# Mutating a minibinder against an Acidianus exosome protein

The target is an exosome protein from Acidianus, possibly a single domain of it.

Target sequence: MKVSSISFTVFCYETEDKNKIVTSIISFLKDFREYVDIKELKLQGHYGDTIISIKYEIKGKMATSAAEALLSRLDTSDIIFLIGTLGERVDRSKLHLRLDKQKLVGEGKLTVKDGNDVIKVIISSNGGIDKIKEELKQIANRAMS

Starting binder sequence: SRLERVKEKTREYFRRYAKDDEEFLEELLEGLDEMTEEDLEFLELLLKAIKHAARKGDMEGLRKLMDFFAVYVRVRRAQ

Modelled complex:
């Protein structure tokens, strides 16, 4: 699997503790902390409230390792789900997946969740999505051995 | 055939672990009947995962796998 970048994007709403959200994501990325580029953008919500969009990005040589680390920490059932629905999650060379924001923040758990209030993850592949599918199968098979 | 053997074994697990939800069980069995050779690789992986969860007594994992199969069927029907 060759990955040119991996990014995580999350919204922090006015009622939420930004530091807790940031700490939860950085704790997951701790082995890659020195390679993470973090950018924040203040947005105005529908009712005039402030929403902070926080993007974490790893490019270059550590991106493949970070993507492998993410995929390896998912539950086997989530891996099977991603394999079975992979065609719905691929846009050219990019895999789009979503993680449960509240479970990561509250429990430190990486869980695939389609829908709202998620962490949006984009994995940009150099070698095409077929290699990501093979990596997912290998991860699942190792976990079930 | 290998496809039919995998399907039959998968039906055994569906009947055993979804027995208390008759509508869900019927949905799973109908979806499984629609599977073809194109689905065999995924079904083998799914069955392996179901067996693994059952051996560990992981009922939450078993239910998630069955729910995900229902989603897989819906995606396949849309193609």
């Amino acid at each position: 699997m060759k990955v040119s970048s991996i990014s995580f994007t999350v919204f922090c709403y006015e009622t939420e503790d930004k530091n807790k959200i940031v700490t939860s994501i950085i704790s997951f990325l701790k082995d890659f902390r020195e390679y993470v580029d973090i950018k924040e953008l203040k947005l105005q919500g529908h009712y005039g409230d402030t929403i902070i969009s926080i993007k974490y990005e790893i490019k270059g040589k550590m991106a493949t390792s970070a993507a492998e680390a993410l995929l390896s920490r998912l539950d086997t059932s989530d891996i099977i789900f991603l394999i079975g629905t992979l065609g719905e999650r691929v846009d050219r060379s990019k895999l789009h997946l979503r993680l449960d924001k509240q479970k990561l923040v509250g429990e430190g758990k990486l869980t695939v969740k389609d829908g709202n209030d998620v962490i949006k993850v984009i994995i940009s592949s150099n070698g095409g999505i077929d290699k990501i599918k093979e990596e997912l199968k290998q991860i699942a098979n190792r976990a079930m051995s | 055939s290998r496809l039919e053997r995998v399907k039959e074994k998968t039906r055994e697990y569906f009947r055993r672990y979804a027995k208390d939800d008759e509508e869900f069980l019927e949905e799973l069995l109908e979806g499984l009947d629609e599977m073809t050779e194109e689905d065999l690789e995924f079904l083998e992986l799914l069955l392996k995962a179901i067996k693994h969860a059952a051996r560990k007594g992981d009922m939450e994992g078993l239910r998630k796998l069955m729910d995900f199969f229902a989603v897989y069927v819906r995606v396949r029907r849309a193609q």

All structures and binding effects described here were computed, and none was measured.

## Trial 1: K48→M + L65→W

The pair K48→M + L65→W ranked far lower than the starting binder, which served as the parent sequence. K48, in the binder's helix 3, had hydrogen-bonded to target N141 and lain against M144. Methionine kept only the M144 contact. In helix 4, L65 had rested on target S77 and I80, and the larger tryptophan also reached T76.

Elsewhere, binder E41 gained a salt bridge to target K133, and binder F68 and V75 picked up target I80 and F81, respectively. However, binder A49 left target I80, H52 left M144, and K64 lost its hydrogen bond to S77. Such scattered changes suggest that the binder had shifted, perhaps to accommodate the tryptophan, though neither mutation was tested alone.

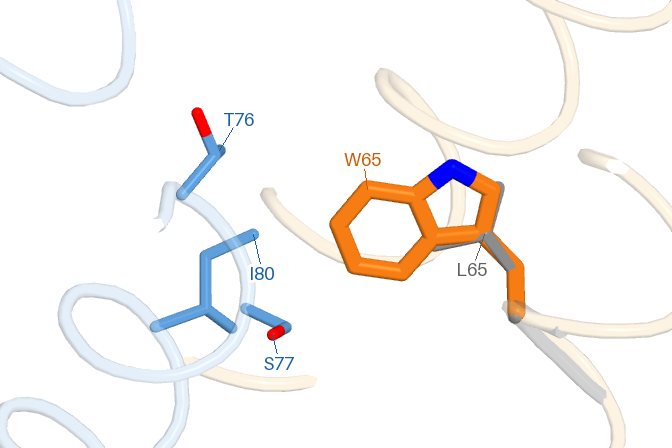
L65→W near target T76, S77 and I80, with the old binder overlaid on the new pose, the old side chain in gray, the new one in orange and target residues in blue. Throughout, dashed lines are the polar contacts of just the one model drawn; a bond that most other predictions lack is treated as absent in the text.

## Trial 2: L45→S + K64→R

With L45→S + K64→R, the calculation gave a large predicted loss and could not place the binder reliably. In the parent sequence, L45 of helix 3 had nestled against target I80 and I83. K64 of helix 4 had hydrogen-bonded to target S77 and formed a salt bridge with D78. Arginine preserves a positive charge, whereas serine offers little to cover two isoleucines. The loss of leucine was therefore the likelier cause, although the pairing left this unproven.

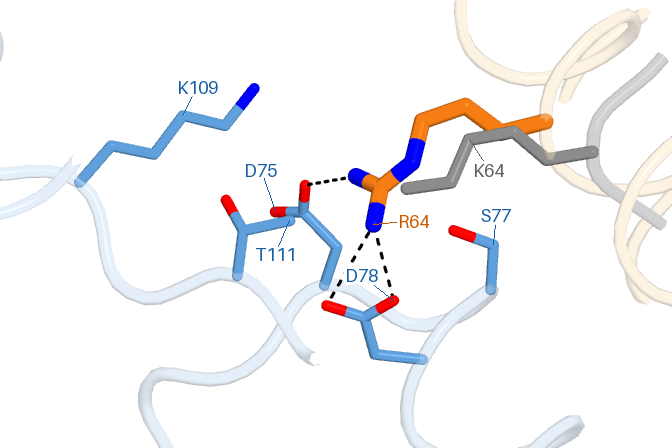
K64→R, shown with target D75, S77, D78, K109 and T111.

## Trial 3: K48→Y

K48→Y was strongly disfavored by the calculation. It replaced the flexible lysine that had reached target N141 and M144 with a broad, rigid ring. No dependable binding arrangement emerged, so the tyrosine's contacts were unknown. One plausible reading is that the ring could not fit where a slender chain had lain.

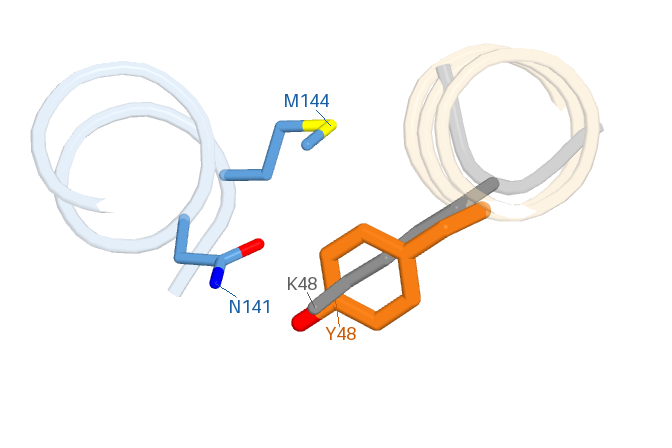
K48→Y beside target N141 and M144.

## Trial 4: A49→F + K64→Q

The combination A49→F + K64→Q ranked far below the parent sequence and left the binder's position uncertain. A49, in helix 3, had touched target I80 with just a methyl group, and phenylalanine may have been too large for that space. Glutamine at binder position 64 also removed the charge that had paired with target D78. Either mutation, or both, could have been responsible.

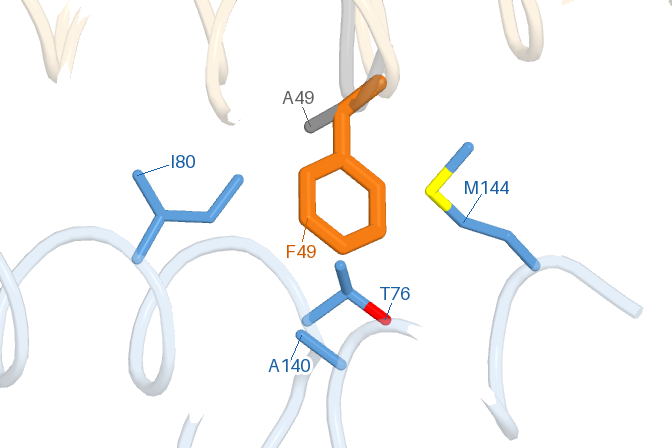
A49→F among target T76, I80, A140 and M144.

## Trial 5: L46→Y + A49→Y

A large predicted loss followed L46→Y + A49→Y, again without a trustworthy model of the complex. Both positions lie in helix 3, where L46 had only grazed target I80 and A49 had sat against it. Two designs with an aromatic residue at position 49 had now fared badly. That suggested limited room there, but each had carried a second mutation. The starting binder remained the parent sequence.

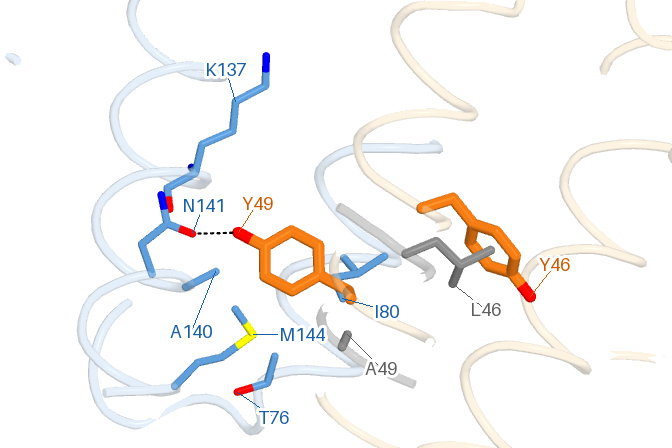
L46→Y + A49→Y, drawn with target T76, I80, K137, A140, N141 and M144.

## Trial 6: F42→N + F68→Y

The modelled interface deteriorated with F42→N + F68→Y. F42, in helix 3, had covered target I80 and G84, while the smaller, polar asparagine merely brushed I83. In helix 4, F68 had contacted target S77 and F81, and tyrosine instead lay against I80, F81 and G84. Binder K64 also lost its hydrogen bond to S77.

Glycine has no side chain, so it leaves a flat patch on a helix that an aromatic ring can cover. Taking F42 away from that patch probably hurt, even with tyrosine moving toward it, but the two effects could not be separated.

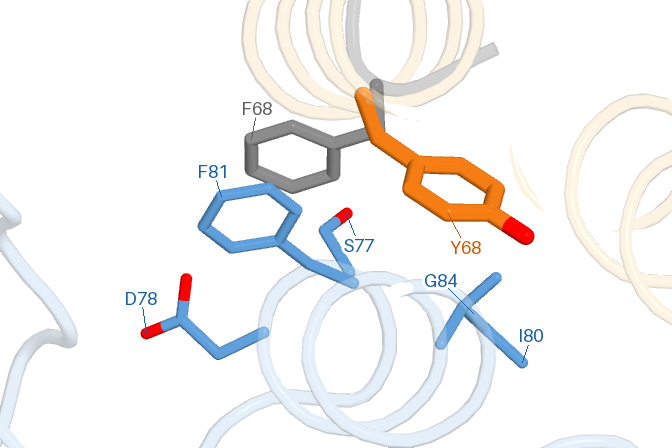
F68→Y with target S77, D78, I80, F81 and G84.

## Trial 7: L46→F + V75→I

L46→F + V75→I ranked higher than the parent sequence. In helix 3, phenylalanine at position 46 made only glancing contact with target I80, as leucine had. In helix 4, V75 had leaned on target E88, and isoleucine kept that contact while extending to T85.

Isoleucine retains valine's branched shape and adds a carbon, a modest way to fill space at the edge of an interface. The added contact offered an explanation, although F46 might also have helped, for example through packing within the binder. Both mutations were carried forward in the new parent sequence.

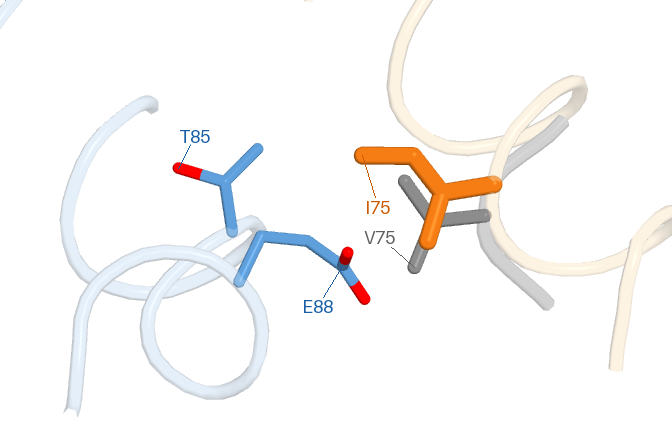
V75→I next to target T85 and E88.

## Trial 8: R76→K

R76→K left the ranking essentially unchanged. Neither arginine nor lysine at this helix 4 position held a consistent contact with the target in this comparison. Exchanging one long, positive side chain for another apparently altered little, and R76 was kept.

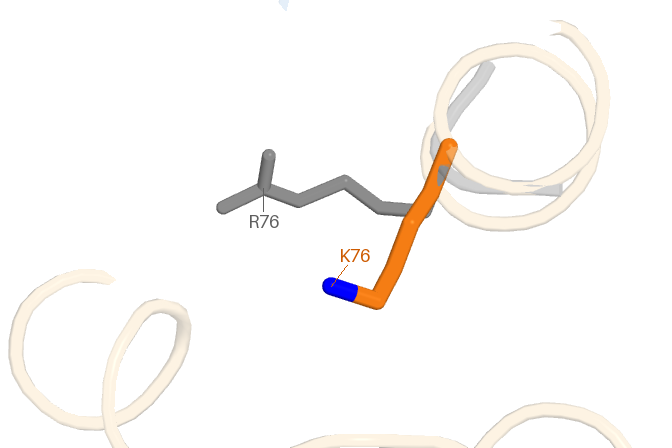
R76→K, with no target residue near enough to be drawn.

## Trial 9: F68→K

————————

**WHAT THE TASK REQUIRES:** Find the line with "L46→Y + A49→Y, drawn" in the material above. Reproduce it and each line after it up to and including the line with "## Trial 6: F42→N + F68→Y".

**TASK RESPONSE:**
L46→Y + A49→Y, drawn with target T76, I80, K137, A140, N141 and M144.

## Trial 6: F42→N + F68→Y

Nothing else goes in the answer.